Source: UNIVERSITY OF TEXAS AT AUSTIN
AUSTIN, TEXAS, SEPT 27, 2018 -- With rising demand and dwindling supply, water is perhaps Earth's most critical natural resource. One way to get more of it is to find more creative approaches -- and new materials -- to use and reuse existing water and improve upon existing water purification methods.
That is the focus of the Center for Materials for Water and Energy SysTems (M-WET), a new multi-university research center headquartered in The University of Texas at Austin's Cockrell School of Engineering, uniting researchers from UT; the University of California, Santa Barbara; and Lawrence Berkeley National Laboratory. The center has been launched through a four-year, $10.75 million grant from the U.S. Department of Energy and is part of the DOE's Energy Frontiers Research Centers program. M-WET is one of 42 EFRCs across the country that will help accelerate understanding and discovery in an array of energy-related fields.
Led by Benny Freeman, professor in the McKetta Department of Chemical Engineering and an expert in polymer membranes for liquid, gas and vapor separations, M-WET seeks to address basic science knowledge gaps in development of next-generation, polymer membrane-based water purification technologies. The center will bring together leading experts from UT Austin, UC Santa Barbara and Lawrence Berkeley National Laboratory to apply state-of-the-art materials synthesis, characterization and modeling to this research area.
M-WET's associate directors are Lynn Katz, director of the Cockrell School's Center for Water and the Environment and professor in the Department of Civil, Architectural and Environmental Engineering; and Rachel Segalman, chair of the Department of Chemical Engineering at UC Santa Barbara.

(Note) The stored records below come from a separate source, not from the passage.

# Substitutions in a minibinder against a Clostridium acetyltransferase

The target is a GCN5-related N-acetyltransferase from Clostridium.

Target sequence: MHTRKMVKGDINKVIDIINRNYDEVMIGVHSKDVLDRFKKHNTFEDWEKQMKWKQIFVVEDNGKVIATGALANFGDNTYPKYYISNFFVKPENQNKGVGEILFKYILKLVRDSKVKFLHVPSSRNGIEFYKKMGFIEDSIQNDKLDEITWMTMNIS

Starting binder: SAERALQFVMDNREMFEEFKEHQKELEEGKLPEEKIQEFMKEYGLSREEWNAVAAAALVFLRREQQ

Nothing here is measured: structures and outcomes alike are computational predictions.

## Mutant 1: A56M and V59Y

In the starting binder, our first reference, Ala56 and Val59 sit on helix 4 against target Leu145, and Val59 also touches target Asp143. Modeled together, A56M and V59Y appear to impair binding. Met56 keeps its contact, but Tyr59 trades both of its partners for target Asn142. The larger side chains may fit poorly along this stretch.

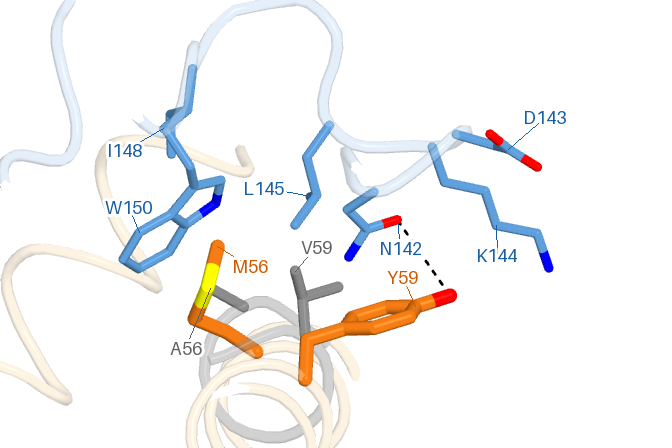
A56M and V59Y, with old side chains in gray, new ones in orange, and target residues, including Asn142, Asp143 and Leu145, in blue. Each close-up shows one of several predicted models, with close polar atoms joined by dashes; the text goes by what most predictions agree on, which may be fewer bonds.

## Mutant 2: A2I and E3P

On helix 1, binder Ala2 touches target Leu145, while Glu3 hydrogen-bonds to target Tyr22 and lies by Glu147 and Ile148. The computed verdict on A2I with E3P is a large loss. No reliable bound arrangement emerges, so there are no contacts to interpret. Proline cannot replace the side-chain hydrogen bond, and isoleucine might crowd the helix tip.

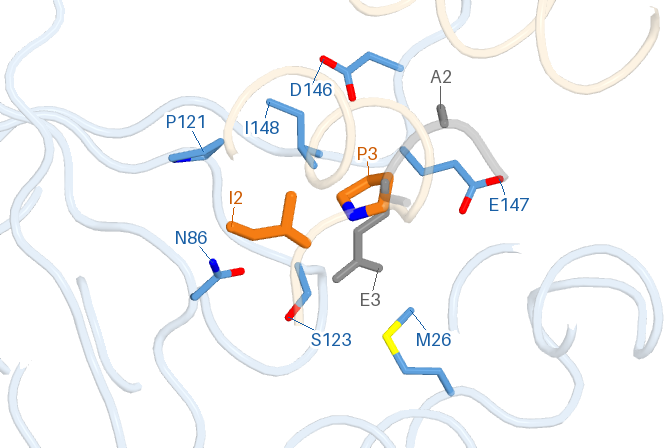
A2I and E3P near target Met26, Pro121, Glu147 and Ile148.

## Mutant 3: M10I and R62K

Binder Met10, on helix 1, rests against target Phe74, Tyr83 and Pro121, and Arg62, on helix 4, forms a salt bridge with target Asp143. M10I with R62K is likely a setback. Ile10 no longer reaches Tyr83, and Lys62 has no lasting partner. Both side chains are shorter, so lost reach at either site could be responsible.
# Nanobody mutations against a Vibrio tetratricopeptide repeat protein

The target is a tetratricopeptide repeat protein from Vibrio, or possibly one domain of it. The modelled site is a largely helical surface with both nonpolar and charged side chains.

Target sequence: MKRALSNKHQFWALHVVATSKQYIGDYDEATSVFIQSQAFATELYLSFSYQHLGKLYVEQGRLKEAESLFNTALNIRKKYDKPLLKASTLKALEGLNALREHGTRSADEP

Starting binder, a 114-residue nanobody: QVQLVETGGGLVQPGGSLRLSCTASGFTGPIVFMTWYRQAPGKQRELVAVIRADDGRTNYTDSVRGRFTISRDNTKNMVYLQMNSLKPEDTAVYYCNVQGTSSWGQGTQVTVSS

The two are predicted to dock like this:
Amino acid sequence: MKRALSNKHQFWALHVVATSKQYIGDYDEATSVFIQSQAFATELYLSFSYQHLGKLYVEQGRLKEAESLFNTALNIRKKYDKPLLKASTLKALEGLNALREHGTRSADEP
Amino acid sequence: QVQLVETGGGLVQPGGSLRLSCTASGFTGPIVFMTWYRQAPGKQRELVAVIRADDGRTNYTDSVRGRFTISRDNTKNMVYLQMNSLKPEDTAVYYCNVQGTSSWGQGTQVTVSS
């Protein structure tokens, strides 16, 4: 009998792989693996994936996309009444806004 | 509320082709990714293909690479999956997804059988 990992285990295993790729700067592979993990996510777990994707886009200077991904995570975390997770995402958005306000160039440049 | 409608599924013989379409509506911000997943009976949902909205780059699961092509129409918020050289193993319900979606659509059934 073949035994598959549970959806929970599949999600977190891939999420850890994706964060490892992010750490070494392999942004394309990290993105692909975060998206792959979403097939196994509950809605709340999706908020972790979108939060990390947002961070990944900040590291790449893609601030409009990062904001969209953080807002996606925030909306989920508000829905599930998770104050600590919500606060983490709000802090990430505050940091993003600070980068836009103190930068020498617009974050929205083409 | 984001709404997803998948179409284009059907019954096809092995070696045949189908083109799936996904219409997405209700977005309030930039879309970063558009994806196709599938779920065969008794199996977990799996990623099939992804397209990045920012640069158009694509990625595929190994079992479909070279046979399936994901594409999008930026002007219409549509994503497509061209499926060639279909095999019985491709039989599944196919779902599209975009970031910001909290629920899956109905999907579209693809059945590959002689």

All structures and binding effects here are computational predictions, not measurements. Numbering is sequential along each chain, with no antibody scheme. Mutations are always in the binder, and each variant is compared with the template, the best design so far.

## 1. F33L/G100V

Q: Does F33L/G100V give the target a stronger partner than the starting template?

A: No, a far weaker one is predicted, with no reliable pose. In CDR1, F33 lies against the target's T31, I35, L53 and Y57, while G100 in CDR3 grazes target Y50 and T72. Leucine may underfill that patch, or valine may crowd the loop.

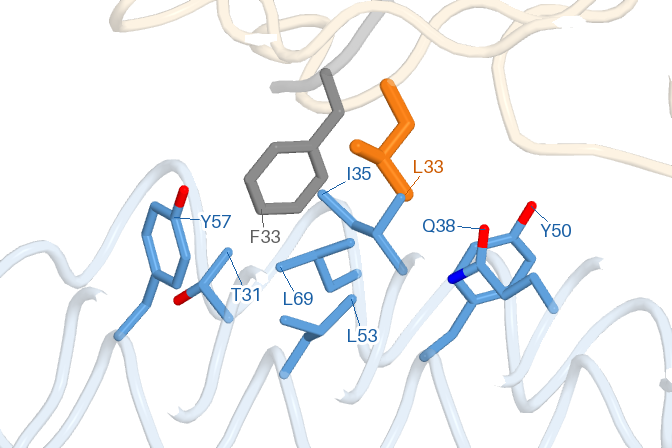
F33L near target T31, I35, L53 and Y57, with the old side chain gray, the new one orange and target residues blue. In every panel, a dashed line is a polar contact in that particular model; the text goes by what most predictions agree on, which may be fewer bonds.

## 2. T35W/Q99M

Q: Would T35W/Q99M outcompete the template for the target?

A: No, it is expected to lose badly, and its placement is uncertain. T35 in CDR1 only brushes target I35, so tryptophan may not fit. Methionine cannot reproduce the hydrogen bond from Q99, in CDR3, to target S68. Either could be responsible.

Conventional water treatment systems can produce high-quality water, but treatment of complex waters associated with energy production, water reuse and industrial applications requires more advanced technologies. Synthetic polymer membranes can provide this level of advanced treatment, but basic science challenges frustrate widespread deployment of polymer membranes for water purification in applications important for energy. For example, current membranes lack selectivity for some contaminants, and membrane performance is always reduced by fouling, or clogging, of the membrane surface or pores.
M-WET's team of engineers and scientists will combine their fundamental understanding of water chemistry, polymer science, surface chemistry and materials science with their practical knowledge of water treatment and membrane processes to begin developing next-generation membranes for treatment of complex water sources, such as water produced from hydraulic fracturing.
"The continued shortage of reliable access to clean water in many parts of the world is one of the biggest challenges facing humankind," Freeman said. "According to WaterAid, approximately 850 million people worldwide live without access to clean water, and 60 percent of the world's population lives in water-stressed areas. Closer to home, harnessing valuable resources, such as minerals and water, from the enormous volumes of wastewater associated with oil and gas production in Texas represents a potentially immense untapped opportunity."
M-WET will focus on synthesis of new polymer-based membrane materials, characterization of their properties and discovering the fundamental scientific principles to eventually enable predictive design of such materials via computer simulation.
Conventional treatment technologies have provided water for municipal, industrial and agricultural needs for centuries. However, Katz said, existing water infrastructure and technologies are inadequate for sustainably meeting the increased population growth, industrialization and urbanization expected in the future.
"We must no longer think of water treatment as an endpoint," she said. "Rather, the water we treat and the wastewater we generate must be seen as resources, and the pathway from source -- be it freshwater, saltwater or wastewater -- to product must be viewed in terms of nutrient recovery, mineral recovery and water recovery. Development of technologies to fulfill this vision requires fundamental understanding of the chemistry of water as well as the materials applied to recover these resources."